■ Required work
Return only the lines running from the one that contains "Structural biologist: The model" through the end of the entries, exactly, both ends included. Omit pictures.

#### Supplied data

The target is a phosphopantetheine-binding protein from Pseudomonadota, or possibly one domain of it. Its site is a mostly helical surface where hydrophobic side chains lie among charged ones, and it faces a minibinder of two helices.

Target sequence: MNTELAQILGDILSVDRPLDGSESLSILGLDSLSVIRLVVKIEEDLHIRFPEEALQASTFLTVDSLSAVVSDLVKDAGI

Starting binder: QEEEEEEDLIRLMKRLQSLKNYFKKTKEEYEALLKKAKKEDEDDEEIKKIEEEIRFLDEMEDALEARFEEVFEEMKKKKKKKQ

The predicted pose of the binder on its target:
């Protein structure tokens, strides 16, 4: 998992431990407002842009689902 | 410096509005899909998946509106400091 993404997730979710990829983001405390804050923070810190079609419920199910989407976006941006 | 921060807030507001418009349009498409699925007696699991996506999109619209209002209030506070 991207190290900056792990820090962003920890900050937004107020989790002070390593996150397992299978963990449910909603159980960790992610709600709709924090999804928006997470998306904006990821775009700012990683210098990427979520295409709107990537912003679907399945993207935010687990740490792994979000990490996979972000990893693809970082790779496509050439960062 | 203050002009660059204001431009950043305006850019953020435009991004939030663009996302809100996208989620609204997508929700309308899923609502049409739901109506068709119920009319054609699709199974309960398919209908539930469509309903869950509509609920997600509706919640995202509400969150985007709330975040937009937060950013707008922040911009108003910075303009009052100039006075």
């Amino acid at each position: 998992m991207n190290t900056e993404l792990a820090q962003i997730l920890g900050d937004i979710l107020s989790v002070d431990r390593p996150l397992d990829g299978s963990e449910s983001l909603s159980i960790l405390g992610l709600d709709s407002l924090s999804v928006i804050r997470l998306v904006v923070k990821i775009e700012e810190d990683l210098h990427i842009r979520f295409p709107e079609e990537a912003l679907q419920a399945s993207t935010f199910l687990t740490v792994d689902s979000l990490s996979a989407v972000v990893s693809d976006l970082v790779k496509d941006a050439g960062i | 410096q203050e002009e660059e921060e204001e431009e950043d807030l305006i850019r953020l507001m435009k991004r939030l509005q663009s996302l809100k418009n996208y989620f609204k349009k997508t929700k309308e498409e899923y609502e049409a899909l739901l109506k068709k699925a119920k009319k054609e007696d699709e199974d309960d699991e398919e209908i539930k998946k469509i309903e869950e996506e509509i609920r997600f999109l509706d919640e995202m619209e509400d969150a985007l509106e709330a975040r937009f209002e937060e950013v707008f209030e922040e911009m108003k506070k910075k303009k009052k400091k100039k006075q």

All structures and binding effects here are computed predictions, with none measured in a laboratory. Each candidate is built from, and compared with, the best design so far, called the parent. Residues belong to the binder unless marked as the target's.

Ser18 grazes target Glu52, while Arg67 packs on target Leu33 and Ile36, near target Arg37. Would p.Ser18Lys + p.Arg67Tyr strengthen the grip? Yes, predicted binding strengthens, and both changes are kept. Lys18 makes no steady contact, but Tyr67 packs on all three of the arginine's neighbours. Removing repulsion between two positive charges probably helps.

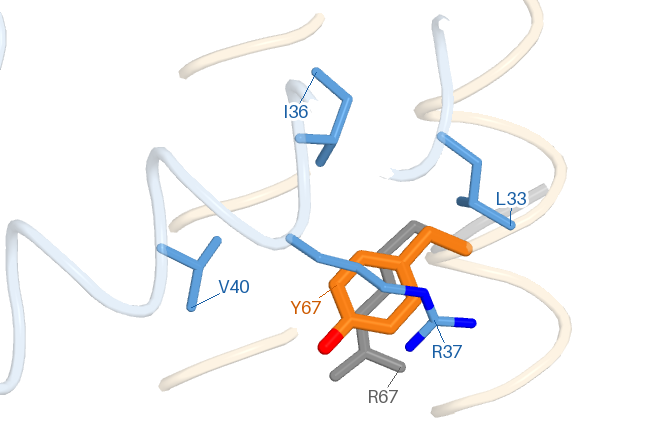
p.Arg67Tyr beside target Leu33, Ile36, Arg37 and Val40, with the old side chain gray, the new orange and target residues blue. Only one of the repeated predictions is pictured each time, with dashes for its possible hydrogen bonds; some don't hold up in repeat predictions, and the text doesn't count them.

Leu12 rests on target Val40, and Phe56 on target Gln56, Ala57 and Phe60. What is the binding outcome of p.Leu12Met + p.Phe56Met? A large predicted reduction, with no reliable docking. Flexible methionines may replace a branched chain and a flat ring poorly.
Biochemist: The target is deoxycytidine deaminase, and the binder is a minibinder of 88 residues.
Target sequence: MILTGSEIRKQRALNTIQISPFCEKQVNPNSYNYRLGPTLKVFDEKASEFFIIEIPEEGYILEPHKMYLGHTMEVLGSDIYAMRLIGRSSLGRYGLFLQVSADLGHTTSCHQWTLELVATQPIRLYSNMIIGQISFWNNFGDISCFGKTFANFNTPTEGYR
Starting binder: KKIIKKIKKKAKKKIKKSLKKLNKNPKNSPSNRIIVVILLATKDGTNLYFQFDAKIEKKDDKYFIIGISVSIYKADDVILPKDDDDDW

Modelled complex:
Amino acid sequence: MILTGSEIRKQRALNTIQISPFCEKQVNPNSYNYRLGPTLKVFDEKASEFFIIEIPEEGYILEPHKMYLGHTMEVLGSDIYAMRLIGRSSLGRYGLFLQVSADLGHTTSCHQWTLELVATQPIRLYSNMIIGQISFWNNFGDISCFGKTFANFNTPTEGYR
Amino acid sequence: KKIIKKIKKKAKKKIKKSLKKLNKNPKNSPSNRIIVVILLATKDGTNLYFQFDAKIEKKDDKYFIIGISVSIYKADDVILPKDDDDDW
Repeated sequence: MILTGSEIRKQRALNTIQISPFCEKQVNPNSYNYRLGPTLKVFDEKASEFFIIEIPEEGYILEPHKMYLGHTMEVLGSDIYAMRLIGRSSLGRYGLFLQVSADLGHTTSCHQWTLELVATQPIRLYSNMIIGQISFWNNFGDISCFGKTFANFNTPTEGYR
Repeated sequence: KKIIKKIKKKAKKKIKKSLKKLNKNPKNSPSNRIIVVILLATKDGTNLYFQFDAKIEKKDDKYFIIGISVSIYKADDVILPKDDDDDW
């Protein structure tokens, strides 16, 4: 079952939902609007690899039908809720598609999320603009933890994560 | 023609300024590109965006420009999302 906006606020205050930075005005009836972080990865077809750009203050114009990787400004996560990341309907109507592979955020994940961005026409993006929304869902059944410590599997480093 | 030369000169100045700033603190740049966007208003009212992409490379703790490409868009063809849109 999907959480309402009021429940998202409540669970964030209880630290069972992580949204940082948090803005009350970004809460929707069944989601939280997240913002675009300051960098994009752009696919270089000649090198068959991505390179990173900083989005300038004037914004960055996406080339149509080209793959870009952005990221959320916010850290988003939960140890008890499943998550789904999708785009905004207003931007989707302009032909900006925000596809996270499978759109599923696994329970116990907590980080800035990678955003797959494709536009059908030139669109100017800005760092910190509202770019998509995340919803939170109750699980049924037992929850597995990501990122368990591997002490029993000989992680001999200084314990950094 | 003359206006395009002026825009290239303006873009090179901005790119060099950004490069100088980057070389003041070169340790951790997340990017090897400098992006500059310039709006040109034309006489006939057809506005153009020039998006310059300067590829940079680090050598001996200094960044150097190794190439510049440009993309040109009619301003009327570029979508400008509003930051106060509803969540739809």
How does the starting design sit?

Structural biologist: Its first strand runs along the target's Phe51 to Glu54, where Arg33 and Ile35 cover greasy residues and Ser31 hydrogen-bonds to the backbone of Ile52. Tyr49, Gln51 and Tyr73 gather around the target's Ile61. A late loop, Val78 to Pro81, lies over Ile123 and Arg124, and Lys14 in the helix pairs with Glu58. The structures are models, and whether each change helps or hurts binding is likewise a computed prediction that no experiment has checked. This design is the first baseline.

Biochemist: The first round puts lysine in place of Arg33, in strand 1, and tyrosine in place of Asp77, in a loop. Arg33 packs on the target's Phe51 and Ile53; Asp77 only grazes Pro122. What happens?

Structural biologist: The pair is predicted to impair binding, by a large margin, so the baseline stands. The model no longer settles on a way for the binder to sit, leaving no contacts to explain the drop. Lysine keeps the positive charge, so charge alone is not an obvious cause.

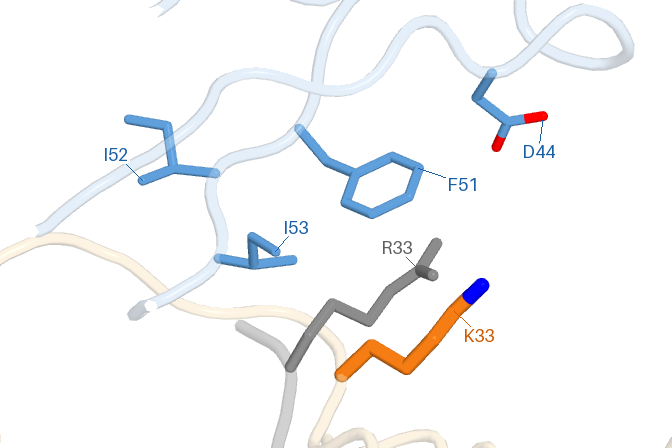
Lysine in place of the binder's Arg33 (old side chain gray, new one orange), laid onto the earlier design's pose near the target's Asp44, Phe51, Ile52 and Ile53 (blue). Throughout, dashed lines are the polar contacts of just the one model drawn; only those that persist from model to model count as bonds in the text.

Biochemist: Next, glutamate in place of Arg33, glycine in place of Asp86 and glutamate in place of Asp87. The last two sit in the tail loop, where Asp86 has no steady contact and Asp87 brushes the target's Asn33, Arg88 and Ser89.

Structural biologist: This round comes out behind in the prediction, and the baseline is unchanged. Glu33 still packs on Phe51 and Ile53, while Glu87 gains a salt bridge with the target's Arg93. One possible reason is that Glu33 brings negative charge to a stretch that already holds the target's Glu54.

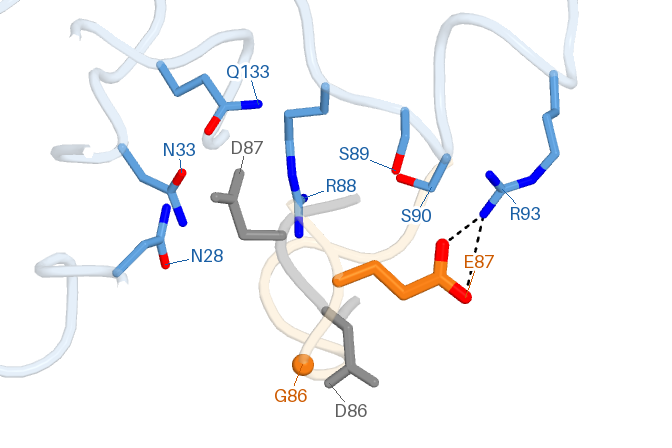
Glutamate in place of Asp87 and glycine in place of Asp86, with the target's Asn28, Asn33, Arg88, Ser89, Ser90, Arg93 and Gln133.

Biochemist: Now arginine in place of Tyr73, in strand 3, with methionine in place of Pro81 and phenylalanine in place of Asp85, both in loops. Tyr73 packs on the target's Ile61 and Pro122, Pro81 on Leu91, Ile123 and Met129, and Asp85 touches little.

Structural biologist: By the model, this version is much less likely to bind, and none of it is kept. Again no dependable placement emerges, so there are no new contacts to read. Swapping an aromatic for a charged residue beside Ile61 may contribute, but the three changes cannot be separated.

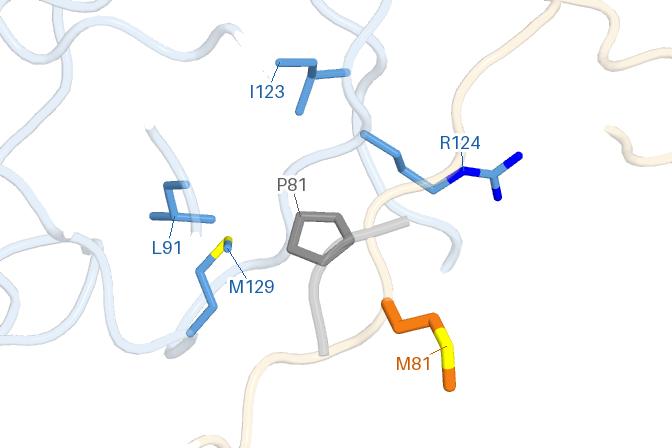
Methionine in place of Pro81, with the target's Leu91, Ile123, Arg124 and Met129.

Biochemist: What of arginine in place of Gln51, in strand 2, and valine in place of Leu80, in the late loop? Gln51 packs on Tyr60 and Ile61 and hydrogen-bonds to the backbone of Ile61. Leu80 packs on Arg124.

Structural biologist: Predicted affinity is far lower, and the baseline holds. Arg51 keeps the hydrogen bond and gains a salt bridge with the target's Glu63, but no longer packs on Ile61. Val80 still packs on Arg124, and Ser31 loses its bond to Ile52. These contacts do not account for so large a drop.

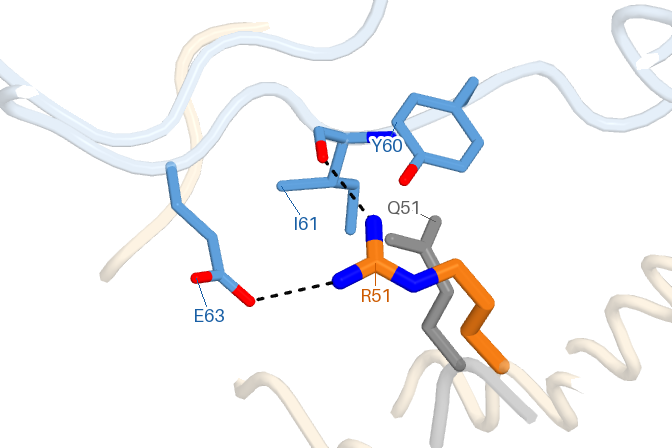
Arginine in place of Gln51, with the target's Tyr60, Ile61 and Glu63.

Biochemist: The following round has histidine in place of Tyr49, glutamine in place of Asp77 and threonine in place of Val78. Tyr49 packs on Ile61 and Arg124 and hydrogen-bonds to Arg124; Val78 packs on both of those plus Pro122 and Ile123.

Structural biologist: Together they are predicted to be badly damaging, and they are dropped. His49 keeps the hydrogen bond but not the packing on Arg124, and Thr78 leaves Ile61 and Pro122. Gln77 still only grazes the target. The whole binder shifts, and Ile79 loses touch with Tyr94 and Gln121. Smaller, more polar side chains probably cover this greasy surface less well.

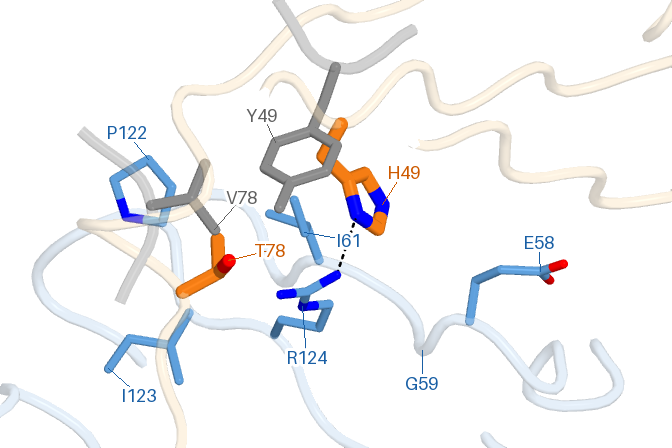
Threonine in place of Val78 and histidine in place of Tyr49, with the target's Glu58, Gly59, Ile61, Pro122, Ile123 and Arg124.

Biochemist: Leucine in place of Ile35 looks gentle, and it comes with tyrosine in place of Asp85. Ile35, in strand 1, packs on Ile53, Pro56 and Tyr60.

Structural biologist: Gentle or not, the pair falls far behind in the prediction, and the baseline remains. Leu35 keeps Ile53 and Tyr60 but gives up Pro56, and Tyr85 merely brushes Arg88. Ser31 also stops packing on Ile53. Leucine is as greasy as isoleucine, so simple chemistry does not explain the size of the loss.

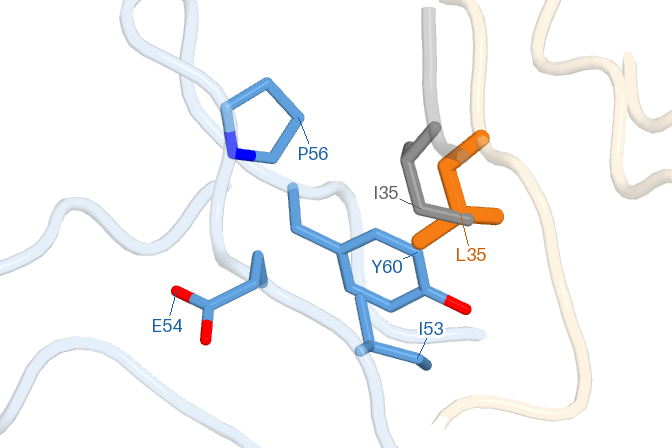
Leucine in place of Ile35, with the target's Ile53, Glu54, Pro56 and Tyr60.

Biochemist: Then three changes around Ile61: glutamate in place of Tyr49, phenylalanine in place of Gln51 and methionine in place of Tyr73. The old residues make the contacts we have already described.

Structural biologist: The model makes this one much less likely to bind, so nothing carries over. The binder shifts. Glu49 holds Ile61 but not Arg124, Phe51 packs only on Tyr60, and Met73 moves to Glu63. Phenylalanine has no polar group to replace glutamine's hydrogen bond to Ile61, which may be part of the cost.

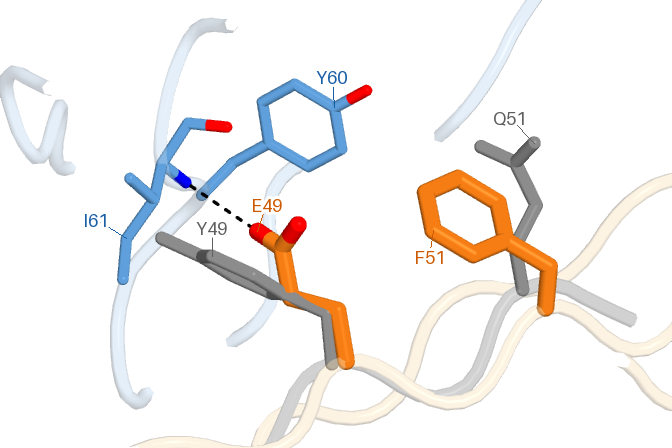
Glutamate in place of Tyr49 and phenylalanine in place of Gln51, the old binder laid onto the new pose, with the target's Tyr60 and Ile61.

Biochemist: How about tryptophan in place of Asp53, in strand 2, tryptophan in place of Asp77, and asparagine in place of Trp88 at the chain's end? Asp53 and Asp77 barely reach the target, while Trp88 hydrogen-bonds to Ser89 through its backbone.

########

■ Reply
Structural biologist: The model makes this one much less likely to bind, so nothing carries over. The binder shifts. Glu49 holds Ile61 but not Arg124, Phe51 packs only on Tyr60, and Met73 moves to Glu63. Phenylalanine has no polar group to replace glutamine's hydrogen bond to Ile61, which may be part of the cost.

Glutamate in place of Tyr49 and phenylalanine in place of Gln51, the old binder laid onto the new pose, with the target's Tyr60 and Ile61.

Biochemist: How about tryptophan in place of Asp53, in strand 2, tryptophan in place of Asp77, and asparagine in place of Trp88 at the chain's end? Asp53 and Asp77 barely reach the target, while Trp88 hydrogen-bonds to Ser89 through its backbone.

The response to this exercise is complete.